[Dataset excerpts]

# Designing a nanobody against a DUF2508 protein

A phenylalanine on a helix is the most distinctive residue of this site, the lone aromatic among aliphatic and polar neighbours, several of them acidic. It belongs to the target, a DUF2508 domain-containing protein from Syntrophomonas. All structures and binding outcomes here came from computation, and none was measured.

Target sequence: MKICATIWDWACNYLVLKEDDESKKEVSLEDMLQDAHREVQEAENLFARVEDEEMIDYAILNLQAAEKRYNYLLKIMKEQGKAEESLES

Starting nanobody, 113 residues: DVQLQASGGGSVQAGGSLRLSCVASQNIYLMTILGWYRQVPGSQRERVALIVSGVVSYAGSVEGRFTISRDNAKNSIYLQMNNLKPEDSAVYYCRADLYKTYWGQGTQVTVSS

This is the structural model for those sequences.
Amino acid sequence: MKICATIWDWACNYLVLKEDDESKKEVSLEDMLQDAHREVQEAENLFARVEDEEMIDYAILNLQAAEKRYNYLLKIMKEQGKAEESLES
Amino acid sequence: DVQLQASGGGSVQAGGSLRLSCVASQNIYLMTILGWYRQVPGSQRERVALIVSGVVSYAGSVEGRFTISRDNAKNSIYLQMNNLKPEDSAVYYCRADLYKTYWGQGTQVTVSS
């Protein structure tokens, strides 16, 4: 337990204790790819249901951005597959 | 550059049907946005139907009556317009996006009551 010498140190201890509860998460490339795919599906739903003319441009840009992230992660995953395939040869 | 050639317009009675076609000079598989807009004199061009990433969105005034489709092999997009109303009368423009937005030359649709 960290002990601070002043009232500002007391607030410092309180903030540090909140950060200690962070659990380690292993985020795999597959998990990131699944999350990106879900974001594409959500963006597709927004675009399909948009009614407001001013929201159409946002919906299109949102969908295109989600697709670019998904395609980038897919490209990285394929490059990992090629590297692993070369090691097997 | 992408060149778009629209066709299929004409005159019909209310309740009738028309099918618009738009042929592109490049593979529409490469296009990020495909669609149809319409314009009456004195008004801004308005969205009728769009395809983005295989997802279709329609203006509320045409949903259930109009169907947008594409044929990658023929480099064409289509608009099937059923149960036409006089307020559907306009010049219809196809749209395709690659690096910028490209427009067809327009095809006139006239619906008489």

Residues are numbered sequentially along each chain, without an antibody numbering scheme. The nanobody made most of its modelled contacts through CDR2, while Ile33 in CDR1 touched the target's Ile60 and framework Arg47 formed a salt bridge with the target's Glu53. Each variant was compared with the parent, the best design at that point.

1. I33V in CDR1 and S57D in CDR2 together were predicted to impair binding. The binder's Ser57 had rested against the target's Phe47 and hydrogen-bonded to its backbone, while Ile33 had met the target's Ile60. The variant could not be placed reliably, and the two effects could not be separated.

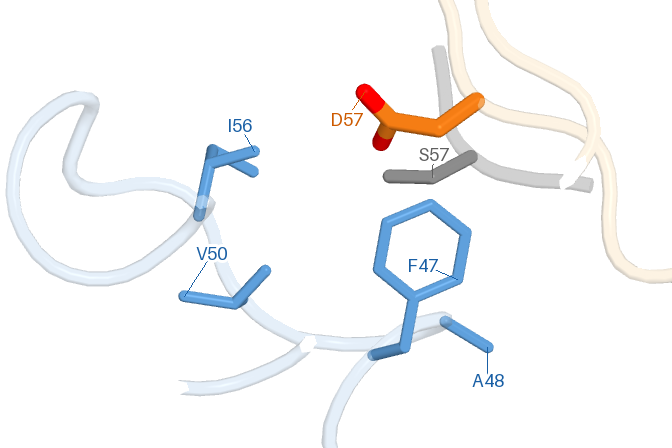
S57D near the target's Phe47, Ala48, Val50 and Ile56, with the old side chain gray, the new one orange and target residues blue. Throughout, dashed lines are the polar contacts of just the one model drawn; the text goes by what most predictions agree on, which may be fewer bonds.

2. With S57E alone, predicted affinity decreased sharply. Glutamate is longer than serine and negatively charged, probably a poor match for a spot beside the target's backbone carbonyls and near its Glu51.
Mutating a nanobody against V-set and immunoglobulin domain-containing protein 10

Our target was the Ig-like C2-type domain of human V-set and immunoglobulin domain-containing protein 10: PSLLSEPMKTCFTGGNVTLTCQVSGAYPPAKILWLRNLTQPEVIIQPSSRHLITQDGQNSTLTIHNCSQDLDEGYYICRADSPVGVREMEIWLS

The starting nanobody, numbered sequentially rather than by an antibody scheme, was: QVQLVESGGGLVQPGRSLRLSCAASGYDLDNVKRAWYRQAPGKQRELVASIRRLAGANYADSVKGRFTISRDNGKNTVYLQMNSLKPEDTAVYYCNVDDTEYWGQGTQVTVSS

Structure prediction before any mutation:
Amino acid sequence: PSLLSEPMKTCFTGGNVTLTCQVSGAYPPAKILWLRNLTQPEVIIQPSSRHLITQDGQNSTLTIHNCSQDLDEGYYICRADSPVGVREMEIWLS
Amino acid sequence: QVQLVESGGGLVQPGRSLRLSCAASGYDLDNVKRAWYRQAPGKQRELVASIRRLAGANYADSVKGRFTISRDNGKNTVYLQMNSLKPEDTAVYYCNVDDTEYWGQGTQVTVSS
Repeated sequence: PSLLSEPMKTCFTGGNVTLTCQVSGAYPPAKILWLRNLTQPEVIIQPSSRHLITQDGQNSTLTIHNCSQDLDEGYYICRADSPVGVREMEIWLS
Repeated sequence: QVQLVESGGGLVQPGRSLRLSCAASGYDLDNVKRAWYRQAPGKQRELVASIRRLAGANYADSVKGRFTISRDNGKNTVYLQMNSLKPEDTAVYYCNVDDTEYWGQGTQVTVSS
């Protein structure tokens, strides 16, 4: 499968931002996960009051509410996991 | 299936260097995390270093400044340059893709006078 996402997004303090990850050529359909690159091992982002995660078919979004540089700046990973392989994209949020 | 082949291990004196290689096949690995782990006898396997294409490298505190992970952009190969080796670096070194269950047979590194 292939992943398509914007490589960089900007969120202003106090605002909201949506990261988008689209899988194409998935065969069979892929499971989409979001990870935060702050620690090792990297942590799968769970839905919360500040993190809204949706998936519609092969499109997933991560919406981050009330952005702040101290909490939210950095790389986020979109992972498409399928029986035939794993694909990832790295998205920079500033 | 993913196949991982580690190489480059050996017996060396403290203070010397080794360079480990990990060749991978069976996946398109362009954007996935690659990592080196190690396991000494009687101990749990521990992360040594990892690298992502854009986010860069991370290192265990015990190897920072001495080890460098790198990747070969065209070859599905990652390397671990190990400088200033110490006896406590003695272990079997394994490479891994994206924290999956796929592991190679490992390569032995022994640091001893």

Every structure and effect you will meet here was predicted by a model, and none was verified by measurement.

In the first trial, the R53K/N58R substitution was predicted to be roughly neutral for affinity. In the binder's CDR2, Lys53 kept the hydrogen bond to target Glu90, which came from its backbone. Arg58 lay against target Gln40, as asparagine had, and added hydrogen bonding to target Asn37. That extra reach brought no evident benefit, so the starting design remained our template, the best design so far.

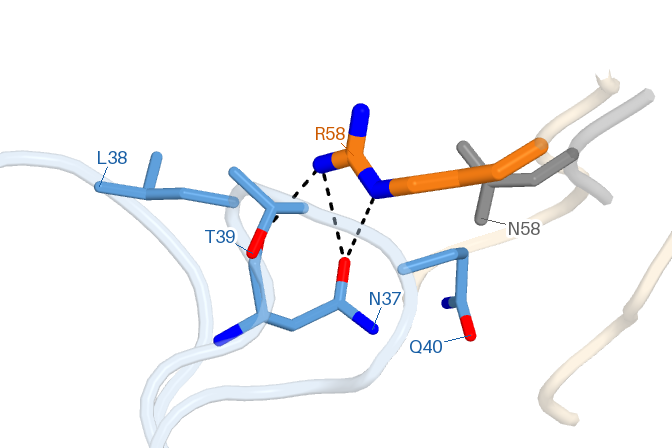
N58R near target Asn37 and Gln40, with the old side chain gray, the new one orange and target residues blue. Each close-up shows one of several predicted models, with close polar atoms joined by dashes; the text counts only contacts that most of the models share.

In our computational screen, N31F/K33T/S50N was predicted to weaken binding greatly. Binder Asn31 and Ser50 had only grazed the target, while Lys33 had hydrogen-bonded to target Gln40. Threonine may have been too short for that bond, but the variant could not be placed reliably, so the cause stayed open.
...
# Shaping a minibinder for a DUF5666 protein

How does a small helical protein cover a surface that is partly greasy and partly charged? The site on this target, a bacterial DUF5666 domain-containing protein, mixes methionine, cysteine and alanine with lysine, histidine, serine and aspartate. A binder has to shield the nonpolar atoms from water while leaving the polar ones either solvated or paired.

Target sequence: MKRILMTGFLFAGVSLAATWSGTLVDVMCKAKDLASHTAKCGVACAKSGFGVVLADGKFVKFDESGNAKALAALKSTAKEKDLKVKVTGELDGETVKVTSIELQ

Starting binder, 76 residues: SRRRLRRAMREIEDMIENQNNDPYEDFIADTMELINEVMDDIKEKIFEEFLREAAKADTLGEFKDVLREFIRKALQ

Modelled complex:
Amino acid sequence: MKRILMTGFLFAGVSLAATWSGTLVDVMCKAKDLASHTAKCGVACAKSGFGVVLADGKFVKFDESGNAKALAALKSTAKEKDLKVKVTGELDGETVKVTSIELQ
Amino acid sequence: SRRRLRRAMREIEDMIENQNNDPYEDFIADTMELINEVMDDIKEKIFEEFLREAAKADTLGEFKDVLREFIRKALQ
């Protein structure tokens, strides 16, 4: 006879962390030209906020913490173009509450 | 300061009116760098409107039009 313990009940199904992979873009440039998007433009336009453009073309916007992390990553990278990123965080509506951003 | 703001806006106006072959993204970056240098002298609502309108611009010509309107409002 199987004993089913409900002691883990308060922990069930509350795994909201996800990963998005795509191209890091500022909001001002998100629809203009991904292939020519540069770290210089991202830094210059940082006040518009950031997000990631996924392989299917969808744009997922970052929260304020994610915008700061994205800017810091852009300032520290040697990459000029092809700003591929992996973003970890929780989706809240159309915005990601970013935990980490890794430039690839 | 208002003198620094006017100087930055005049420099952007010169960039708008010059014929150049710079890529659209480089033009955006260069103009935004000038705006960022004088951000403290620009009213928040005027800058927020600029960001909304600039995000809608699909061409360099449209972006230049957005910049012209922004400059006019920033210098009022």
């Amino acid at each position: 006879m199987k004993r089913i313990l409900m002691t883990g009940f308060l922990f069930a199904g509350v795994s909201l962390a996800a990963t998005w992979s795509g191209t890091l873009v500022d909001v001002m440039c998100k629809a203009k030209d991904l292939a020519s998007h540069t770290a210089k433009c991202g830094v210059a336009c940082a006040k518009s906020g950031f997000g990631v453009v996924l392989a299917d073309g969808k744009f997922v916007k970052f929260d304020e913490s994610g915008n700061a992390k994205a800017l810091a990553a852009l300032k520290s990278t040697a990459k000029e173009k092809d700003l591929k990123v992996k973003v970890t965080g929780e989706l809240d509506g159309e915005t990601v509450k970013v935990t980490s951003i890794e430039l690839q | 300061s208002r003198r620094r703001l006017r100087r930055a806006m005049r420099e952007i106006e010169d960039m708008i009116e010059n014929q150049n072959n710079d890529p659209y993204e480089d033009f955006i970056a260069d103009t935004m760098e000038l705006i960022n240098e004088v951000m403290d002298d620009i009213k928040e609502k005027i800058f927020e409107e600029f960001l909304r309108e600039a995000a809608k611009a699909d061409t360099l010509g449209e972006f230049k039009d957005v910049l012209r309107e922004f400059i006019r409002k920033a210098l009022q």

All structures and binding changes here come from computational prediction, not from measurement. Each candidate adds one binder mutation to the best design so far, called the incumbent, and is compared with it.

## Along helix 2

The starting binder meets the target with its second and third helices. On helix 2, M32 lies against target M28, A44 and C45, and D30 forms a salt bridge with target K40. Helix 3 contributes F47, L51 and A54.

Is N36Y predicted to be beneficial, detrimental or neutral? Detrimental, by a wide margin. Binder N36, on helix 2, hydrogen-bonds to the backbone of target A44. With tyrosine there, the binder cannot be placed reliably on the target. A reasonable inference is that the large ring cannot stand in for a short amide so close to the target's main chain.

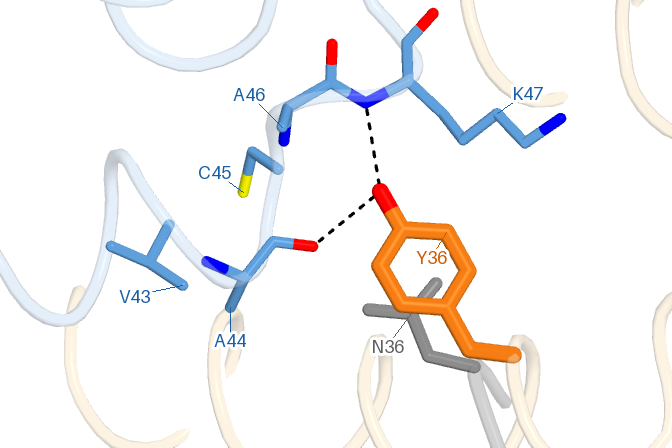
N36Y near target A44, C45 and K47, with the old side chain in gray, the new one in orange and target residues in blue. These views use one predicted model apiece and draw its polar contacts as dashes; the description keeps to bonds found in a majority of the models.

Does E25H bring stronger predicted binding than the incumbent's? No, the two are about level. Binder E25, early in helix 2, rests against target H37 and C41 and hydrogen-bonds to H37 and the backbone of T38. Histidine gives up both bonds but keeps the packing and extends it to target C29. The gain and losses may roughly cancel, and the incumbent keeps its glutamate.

- [Assignment]:
Count how many lines of the entries contain the word "came"; only the number should appear in the reply.

- [Result below]:
2